● **REQUIREMENT**
What you return must be an exact copy of the lines in the listing below between the line holding "The binder lies" and the line holding "## The aromatic face and the end of helix 1", inclusive, and nothing more.
---------- RECORDS FOR PROCESSING
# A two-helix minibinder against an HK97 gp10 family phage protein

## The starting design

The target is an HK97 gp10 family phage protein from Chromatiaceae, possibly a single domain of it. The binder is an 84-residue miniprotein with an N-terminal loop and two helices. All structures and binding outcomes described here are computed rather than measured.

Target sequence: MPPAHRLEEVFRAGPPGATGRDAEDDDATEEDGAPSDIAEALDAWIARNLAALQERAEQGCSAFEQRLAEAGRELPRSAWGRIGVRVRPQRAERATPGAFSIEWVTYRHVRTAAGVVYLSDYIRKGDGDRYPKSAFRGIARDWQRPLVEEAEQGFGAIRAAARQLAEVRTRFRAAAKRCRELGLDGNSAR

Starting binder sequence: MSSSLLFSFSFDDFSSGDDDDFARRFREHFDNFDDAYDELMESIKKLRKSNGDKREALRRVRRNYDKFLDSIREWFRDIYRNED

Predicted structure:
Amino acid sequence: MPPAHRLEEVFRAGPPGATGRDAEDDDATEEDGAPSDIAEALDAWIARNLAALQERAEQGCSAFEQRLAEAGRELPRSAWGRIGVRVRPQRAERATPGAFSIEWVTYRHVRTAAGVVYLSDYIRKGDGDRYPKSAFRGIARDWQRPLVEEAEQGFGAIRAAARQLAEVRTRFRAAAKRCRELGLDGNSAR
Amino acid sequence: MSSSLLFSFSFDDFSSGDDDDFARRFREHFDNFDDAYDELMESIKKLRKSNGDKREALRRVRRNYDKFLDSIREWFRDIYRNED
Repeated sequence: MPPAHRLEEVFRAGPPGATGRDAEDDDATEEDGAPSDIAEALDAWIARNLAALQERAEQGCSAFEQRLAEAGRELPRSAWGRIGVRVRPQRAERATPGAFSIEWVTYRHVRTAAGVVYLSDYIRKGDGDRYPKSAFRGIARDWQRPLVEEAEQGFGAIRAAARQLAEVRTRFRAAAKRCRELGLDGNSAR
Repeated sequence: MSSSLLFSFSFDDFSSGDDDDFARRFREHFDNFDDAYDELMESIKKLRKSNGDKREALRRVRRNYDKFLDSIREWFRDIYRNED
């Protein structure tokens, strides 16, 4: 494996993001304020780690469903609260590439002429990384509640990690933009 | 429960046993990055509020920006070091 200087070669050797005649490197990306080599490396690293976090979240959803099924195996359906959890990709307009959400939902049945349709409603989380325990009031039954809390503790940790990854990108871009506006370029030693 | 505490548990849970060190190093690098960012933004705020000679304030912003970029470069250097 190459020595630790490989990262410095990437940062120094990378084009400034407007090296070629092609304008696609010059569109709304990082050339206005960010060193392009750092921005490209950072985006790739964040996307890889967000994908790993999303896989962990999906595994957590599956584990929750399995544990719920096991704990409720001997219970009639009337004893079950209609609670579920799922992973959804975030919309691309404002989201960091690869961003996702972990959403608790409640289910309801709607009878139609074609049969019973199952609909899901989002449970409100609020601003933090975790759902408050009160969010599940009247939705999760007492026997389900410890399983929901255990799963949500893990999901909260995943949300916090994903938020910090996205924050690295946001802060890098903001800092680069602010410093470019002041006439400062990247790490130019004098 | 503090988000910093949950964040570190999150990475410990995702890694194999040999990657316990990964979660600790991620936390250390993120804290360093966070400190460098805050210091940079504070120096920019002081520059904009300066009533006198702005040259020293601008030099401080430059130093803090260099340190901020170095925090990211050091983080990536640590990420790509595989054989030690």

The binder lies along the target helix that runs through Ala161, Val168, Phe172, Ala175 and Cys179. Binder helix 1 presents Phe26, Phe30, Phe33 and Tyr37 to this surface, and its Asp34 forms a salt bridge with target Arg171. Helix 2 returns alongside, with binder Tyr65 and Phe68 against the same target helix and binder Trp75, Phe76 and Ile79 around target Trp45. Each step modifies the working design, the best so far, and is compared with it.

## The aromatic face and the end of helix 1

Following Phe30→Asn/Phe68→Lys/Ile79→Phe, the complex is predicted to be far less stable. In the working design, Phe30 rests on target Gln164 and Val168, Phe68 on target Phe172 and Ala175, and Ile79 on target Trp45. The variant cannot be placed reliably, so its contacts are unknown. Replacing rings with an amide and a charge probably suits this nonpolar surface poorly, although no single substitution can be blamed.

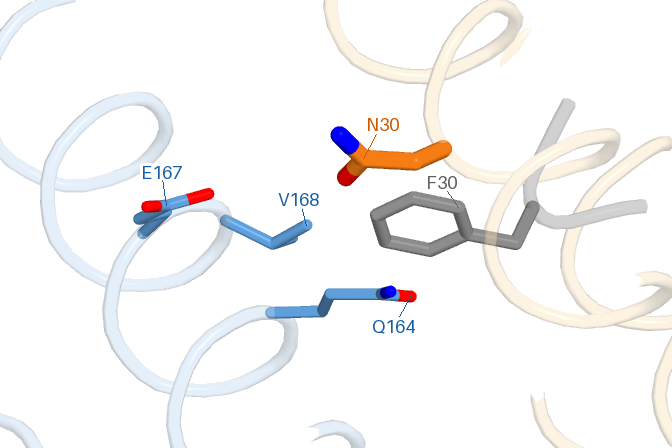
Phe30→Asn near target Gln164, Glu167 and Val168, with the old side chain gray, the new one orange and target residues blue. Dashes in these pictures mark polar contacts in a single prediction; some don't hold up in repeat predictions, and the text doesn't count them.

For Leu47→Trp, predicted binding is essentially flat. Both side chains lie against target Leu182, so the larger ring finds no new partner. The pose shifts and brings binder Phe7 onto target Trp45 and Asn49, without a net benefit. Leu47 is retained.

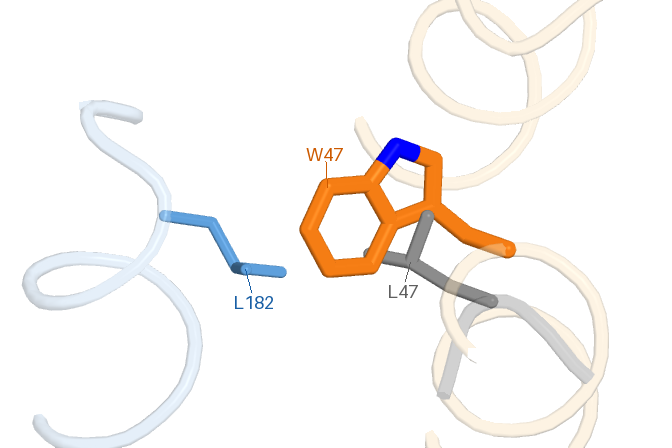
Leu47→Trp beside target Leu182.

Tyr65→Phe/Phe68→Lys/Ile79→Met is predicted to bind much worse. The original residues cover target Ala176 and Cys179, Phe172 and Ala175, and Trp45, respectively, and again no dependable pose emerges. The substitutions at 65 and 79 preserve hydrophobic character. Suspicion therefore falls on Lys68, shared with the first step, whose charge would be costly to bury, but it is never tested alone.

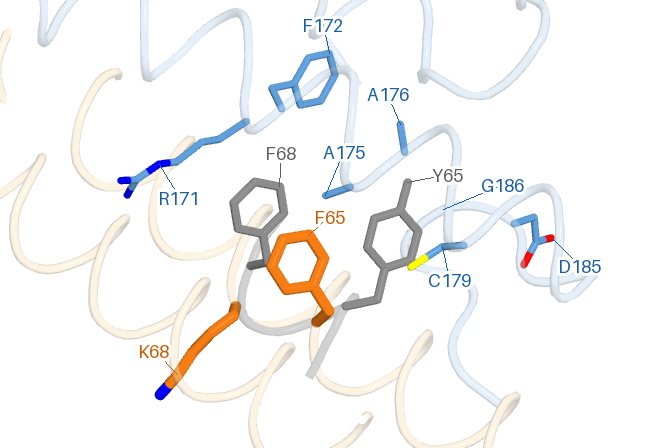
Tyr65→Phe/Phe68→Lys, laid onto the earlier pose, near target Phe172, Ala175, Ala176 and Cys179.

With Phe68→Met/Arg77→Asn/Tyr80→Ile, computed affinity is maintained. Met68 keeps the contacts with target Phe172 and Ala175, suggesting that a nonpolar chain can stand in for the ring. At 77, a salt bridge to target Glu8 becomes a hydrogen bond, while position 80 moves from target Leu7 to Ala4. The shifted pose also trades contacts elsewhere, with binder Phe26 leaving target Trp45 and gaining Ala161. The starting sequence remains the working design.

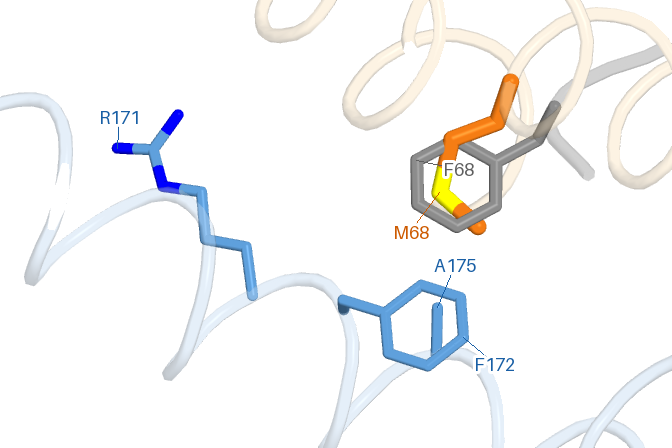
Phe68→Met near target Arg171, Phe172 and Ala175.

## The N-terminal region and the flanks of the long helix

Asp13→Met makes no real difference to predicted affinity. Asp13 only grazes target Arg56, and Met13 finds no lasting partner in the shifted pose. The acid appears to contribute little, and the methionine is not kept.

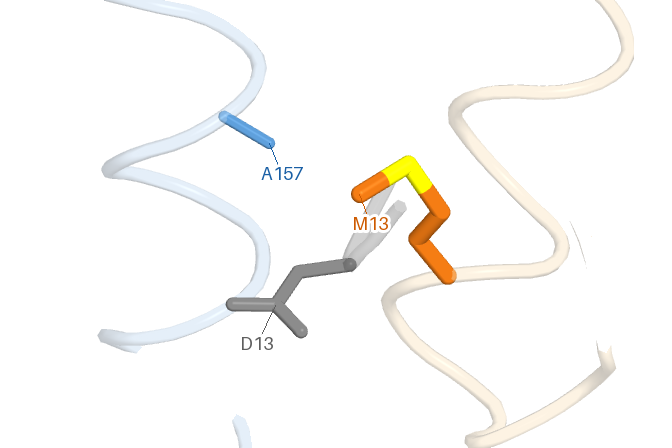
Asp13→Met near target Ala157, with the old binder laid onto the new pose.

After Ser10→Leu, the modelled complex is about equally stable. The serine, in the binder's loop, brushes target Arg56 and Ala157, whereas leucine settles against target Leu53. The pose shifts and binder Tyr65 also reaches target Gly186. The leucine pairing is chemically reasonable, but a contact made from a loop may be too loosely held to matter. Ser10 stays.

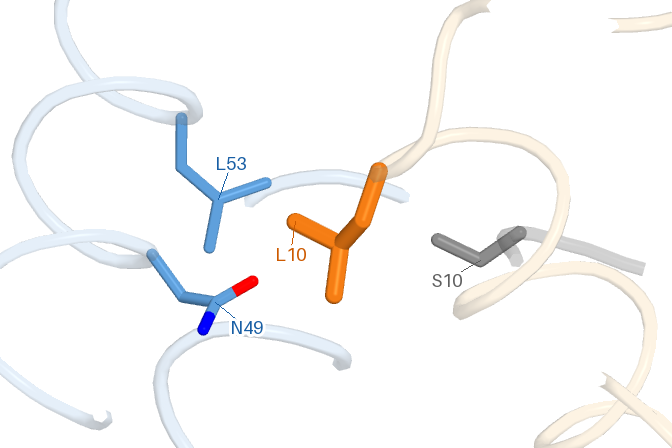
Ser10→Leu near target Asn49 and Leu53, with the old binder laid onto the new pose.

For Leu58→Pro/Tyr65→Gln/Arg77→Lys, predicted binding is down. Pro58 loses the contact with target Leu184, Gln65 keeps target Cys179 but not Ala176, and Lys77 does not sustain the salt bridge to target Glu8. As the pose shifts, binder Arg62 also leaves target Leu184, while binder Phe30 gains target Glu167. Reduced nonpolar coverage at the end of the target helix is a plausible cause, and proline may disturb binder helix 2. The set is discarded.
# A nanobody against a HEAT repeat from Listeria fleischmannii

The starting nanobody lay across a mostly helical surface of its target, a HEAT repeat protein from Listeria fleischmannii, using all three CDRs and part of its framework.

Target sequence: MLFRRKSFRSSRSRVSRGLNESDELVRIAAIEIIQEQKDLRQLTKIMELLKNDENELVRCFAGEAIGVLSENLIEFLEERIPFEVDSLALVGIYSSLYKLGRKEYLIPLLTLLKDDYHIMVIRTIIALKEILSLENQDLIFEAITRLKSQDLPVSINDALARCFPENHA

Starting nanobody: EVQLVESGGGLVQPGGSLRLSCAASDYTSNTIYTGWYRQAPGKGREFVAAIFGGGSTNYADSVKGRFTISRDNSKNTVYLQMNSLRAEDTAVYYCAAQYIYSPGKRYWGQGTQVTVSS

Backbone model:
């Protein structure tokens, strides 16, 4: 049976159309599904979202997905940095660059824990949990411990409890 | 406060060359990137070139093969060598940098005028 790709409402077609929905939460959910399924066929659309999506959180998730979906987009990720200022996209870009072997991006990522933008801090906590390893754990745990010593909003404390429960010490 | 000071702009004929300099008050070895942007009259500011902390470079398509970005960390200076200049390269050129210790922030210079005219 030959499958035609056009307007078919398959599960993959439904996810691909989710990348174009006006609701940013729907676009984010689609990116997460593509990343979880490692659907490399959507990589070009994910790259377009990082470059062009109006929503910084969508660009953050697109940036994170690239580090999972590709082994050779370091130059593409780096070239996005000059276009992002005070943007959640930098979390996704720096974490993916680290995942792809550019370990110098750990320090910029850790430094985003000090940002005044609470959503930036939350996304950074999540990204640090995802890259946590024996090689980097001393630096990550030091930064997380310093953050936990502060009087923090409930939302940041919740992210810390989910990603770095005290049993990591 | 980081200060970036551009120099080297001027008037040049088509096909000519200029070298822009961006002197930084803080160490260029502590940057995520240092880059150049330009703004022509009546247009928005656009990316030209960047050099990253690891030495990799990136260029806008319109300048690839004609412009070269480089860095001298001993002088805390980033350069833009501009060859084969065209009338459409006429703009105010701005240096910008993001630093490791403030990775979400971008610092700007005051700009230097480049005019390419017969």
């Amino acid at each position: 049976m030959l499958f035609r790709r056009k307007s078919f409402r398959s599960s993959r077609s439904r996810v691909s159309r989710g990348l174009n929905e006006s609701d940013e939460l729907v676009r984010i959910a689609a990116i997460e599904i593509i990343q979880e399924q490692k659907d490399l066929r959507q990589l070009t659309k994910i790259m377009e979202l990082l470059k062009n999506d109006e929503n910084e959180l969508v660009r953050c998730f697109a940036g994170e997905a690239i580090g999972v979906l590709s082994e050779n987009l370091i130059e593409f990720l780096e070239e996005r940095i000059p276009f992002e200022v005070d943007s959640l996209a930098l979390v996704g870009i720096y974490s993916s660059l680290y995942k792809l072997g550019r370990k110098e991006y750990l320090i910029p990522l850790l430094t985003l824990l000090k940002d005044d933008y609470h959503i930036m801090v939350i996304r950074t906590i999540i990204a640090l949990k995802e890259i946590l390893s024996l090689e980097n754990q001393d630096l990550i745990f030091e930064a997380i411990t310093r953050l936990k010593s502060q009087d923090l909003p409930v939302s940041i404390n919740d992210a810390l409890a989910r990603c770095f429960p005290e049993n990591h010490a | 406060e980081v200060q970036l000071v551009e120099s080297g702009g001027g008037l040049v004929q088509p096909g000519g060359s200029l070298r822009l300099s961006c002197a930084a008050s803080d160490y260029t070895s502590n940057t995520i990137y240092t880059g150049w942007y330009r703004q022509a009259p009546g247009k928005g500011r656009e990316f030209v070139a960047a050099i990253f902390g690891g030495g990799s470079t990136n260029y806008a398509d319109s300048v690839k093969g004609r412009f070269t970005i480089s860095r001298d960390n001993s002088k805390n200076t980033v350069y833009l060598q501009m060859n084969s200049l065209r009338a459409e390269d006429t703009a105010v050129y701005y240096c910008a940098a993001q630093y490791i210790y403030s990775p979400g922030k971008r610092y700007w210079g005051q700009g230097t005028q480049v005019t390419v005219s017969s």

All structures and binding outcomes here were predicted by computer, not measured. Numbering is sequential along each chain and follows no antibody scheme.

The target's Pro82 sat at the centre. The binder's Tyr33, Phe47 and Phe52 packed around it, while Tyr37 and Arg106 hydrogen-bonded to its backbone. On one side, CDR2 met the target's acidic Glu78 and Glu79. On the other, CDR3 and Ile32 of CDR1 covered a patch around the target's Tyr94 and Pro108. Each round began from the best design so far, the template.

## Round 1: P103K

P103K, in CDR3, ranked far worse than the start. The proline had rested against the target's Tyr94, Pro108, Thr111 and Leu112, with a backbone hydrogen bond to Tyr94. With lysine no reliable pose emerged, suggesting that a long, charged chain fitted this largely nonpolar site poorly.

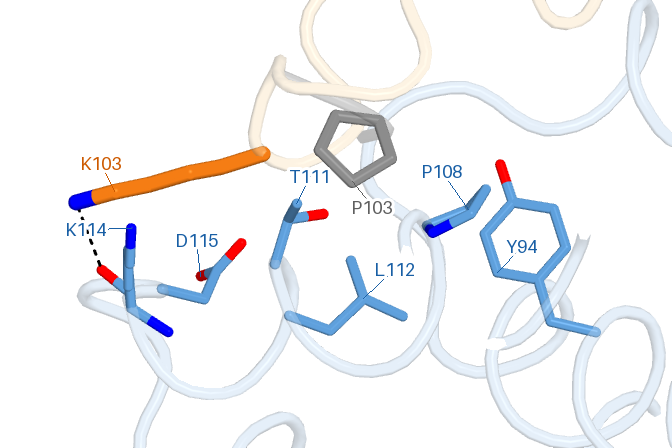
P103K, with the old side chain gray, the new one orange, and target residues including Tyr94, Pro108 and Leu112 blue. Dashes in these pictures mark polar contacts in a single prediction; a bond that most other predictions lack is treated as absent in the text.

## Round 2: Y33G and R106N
--------------------
● **OUTPUT OF THE EXERCISE**
The binder lies along the target helix that runs through Ala161, Val168, Phe172, Ala175 and Cys179. Binder helix 1 presents Phe26, Phe30, Phe33 and Tyr37 to this surface, and its Asp34 forms a salt bridge with target Arg171. Helix 2 returns alongside, with binder Tyr65 and Phe68 against the same target helix and binder Trp75, Phe76 and Ile79 around target Trp45. Each step modifies the working design, the best so far, and is compared with it.

## The aromatic face and the end of helix 1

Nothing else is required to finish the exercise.